WORK INSTRUCTION: Your job is to copy every record exactly.

Dataset excerpts:

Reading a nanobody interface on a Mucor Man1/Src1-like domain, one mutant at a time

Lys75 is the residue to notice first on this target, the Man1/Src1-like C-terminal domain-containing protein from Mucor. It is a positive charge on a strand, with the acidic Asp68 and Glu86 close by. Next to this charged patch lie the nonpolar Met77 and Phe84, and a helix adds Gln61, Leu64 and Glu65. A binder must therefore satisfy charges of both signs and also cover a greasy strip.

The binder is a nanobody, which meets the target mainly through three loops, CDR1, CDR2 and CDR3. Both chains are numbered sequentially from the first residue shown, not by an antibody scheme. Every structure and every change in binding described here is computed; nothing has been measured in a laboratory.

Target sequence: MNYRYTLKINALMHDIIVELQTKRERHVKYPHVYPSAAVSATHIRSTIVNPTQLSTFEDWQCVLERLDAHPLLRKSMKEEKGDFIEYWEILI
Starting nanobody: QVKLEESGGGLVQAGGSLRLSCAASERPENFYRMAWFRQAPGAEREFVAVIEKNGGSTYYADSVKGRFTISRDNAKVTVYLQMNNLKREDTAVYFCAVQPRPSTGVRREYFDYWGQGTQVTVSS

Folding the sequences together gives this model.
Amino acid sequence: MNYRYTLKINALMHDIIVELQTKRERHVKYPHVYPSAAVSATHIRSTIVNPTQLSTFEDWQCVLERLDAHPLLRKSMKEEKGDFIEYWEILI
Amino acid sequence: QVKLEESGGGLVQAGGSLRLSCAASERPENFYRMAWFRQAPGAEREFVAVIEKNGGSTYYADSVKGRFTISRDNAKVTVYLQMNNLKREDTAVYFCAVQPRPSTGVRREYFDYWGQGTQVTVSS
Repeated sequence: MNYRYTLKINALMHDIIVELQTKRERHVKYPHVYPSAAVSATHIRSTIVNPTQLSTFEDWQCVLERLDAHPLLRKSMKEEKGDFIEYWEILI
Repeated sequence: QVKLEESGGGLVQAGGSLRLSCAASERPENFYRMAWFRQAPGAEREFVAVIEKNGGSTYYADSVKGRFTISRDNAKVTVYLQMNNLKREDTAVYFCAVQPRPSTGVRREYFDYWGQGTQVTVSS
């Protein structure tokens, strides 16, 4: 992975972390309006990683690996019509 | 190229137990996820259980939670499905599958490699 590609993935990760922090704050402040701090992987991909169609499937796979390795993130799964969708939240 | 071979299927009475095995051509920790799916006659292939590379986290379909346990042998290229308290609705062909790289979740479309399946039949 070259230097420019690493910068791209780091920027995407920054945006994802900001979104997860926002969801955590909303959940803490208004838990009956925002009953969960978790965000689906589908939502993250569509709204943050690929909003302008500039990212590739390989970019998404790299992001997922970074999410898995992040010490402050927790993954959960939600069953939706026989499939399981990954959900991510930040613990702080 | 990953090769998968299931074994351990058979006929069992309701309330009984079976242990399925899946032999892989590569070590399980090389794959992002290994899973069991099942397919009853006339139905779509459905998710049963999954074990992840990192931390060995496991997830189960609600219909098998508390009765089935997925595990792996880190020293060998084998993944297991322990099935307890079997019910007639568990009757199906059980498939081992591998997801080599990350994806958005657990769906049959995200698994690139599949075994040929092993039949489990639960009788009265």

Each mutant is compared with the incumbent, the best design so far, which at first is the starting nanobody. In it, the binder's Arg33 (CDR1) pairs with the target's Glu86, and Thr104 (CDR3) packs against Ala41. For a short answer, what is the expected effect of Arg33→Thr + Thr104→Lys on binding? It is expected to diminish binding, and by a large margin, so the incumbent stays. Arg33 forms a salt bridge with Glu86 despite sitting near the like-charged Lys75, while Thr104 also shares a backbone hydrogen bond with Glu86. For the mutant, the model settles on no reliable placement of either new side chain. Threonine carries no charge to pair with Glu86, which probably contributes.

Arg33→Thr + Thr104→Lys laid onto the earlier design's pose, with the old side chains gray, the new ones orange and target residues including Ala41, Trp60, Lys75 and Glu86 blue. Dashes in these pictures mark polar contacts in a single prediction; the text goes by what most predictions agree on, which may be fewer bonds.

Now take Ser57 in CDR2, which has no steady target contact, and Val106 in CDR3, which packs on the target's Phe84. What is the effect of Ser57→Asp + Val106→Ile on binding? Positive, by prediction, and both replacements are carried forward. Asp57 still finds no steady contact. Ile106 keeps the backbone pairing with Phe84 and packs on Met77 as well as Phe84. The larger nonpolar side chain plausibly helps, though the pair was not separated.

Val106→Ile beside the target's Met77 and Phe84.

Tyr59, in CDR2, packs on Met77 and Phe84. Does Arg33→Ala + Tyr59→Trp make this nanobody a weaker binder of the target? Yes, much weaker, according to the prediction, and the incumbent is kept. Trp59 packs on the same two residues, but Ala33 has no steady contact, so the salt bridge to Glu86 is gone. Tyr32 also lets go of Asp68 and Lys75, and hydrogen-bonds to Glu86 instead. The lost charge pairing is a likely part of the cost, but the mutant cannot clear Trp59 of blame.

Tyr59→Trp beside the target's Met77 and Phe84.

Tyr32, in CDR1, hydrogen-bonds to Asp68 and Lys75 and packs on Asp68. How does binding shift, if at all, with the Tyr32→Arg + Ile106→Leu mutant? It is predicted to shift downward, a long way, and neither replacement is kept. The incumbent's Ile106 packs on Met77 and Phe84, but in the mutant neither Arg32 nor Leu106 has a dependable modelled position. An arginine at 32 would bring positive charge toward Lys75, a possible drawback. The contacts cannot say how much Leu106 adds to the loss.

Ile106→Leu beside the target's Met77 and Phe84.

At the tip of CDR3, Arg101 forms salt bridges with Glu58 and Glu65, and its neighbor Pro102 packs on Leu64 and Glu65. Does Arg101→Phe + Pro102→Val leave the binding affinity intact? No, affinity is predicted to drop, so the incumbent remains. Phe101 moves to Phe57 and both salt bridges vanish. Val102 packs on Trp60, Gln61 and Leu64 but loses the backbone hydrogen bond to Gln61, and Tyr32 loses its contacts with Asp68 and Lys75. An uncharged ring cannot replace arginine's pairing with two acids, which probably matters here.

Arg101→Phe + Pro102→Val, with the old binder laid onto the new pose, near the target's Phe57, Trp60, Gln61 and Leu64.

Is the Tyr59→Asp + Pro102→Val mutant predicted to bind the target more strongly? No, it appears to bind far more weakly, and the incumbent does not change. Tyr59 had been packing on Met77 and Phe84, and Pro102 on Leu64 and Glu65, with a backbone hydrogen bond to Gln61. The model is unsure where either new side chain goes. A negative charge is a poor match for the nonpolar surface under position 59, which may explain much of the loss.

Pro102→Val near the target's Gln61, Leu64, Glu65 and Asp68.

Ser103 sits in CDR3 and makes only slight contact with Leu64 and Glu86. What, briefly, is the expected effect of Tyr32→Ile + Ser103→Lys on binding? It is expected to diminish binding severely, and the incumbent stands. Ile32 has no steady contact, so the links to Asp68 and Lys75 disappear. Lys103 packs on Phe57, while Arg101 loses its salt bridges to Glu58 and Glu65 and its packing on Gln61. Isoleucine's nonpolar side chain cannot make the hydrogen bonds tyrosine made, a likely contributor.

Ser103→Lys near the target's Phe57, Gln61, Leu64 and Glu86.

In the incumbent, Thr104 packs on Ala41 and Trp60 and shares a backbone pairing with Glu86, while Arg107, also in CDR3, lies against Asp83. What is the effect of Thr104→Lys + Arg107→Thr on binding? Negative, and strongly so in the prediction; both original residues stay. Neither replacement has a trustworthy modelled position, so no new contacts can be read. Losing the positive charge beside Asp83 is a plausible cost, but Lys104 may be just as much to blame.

YOUR RESPONSE:
Reading a nanobody interface on a Mucor Man1/Src1-like domain, one mutant at a time

Lys75 is the residue to notice first on this target, the Man1/Src1-like C-terminal domain-containing protein from Mucor. It is a positive charge on a strand, with the acidic Asp68 and Glu86 close by. Next to this charged patch lie the nonpolar Met77 and Phe84, and a helix adds Gln61, Leu64 and Glu65. A binder must therefore satisfy charges of both signs and also cover a greasy strip.

The binder is a nanobody, which meets the target mainly through three loops, CDR1, CDR2 and CDR3. Both chains are numbered sequentially from the first residue shown, not by an antibody scheme. Every structure and every change in binding described here is computed; nothing has been measured in a laboratory.

Target sequence: MNYRYTLKINALMHDIIVELQTKRERHVKYPHVYPSAAVSATHIRSTIVNPTQLSTFEDWQCVLERLDAHPLLRKSMKEEKGDFIEYWEILI
Starting nanobody: QVKLEESGGGLVQAGGSLRLSCAASERPENFYRMAWFRQAPGAEREFVAVIEKNGGSTYYADSVKGRFTISRDNAKVTVYLQMNNLKREDTAVYFCAVQPRPSTGVRREYFDYWGQGTQVTVSS

Folding the sequences together gives this model.
Amino acid sequence: MNYRYTLKINALMHDIIVELQTKRERHVKYPHVYPSAAVSATHIRSTIVNPTQLSTFEDWQCVLERLDAHPLLRKSMKEEKGDFIEYWEILI
Amino acid sequence: QVKLEESGGGLVQAGGSLRLSCAASERPENFYRMAWFRQAPGAEREFVAVIEKNGGSTYYADSVKGRFTISRDNAKVTVYLQMNNLKREDTAVYFCAVQPRPSTGVRREYFDYWGQGTQVTVSS
Repeated sequence: MNYRYTLKINALMHDIIVELQTKRERHVKYPHVYPSAAVSATHIRSTIVNPTQLSTFEDWQCVLERLDAHPLLRKSMKEEKGDFIEYWEILI
Repeated sequence: QVKLEESGGGLVQAGGSLRLSCAASERPENFYRMAWFRQAPGAEREFVAVIEKNGGSTYYADSVKGRFTISRDNAKVTVYLQMNNLKREDTAVYFCAVQPRPSTGVRREYFDYWGQGTQVTVSS
């Protein structure tokens, strides 16, 4: 992975972390309006990683690996019509 | 190229137990996820259980939670499905599958490699 590609993935990760922090704050402040701090992987991909169609499937796979390795993130799964969708939240 | 071979299927009475095995051509920790799916006659292939590379986290379909346990042998290229308290609705062909790289979740479309399946039949 070259230097420019690493910068791209780091920027995407920054945006994802900001979104997860926002969801955590909303959940803490208004838990009956925002009953969960978790965000689906589908939502993250569509709204943050690929909003302008500039990212590739390989970019998404790299992001997922970074999410898995992040010490402050927790993954959960939600069953939706026989499939399981990954959900991510930040613990702080 | 990953090769998968299931074994351990058979006929069992309701309330009984079976242990399925899946032999892989590569070590399980090389794959992002290994899973069991099942397919009853006339139905779509459905998710049963999954074990992840990192931390060995496991997830189960609600219909098998508390009765089935997925595990792996880190020293060998084998993944297991322990099935307890079997019910007639568990009757199906059980498939081992591998997801080599990350994806958005657990769906049959995200698994690139599949075994040929092993039949489990639960009788009265």

Each mutant is compared with the incumbent, the best design so far, which at first is the starting nanobody. In it, the binder's Arg33 (CDR1) pairs with the target's Glu86, and Thr104 (CDR3) packs against Ala41. For a short answer, what is the expected effect of Arg33→Thr + Thr104→Lys on binding? It is expected to diminish binding, and by a large margin, so the incumbent stays. Arg33 forms a salt bridge with Glu86 despite sitting near the like-charged Lys75, while Thr104 also shares a backbone hydrogen bond with Glu86. For the mutant, the model settles on no reliable placement of either new side chain. Threonine carries no charge to pair with Glu86, which probably contributes.

Arg33→Thr + Thr104→Lys laid onto the earlier design's pose, with the old side chains gray, the new ones orange and target residues including Ala41, Trp60, Lys75 and Glu86 blue. Dashes in these pictures mark polar contacts in a single prediction; the text goes by what most predictions agree on, which may be fewer bonds.

Now take Ser57 in CDR2, which has no steady target contact, and Val106 in CDR3, which packs on the target's Phe84. What is the effect of Ser57→Asp + Val106→Ile on binding? Positive, by prediction, and both replacements are carried forward. Asp57 still finds no steady contact. Ile106 keeps the backbone pairing with Phe84 and packs on Met77 as well as Phe84. The larger nonpolar side chain plausibly helps, though the pair was not separated.

Val106→Ile beside the target's Met77 and Phe84.

Tyr59, in CDR2, packs on Met77 and Phe84. Does Arg33→Ala + Tyr59→Trp make this nanobody a weaker binder of the target? Yes, much weaker, according to the prediction, and the incumbent is kept. Trp59 packs on the same two residues, but Ala33 has no steady contact, so the salt bridge to Glu86 is gone. Tyr32 also lets go of Asp68 and Lys75, and hydrogen-bonds to Glu86 instead. The lost charge pairing is a likely part of the cost, but the mutant cannot clear Trp59 of blame.

Tyr59→Trp beside the target's Met77 and Phe84.

Tyr32, in CDR1, hydrogen-bonds to Asp68 and Lys75 and packs on Asp68. How does binding shift, if at all, with the Tyr32→Arg + Ile106→Leu mutant? It is predicted to shift downward, a long way, and neither replacement is kept. The incumbent's Ile106 packs on Met77 and Phe84, but in the mutant neither Arg32 nor Leu106 has a dependable modelled position. An arginine at 32 would bring positive charge toward Lys75, a possible drawback. The contacts cannot say how much Leu106 adds to the loss.

Ile106→Leu beside the target's Met77 and Phe84.

At the tip of CDR3, Arg101 forms salt bridges with Glu58 and Glu65, and its neighbor Pro102 packs on Leu64 and Glu65. Does Arg101→Phe + Pro102→Val leave the binding affinity intact? No, affinity is predicted to drop, so the incumbent remains. Phe101 moves to Phe57 and both salt bridges vanish. Val102 packs on Trp60, Gln61 and Leu64 but loses the backbone hydrogen bond to Gln61, and Tyr32 loses its contacts with Asp68 and Lys75. An uncharged ring cannot replace arginine's pairing with two acids, which probably matters here.

Arg101→Phe + Pro102→Val, with the old binder laid onto the new pose, near the target's Phe57, Trp60, Gln61 and Leu64.

Is the Tyr59→Asp + Pro102→Val mutant predicted to bind the target more strongly? No, it appears to bind far more weakly, and the incumbent does not change. Tyr59 had been packing on Met77 and Phe84, and Pro102 on Leu64 and Glu65, with a backbone hydrogen bond to Gln61. The model is unsure where either new side chain goes. A negative charge is a poor match for the nonpolar surface under position 59, which may explain much of the loss.

Pro102→Val near the target's Gln61, Leu64, Glu65 and Asp68.

Ser103 sits in CDR3 and makes only slight contact with Leu64 and Glu86. What, briefly, is the expected effect of Tyr32→Ile + Ser103→Lys on binding? It is expected to diminish binding severely, and the incumbent stands. Ile32 has no steady contact, so the links to Asp68 and Lys75 disappear. Lys103 packs on Phe57, while Arg101 loses its salt bridges to Glu58 and Glu65 and its packing on Gln61. Isoleucine's nonpolar side chain cannot make the hydrogen bonds tyrosine made, a likely contributor.

Ser103→Lys near the target's Phe57, Gln61, Leu64 and Glu86.

In the incumbent, Thr104 packs on Ala41 and Trp60 and shares a backbone pairing with Glu86, while Arg107, also in CDR3, lies against Asp83. What is the effect of Thr104→Lys + Arg107→Thr on binding? Negative, and strongly so in the prediction; both original residues stay. Neither replacement has a trustworthy modelled position, so no new contacts can be read. Losing the positive charge beside Asp83 is a plausible cost, but Lys104 may be just as much to blame.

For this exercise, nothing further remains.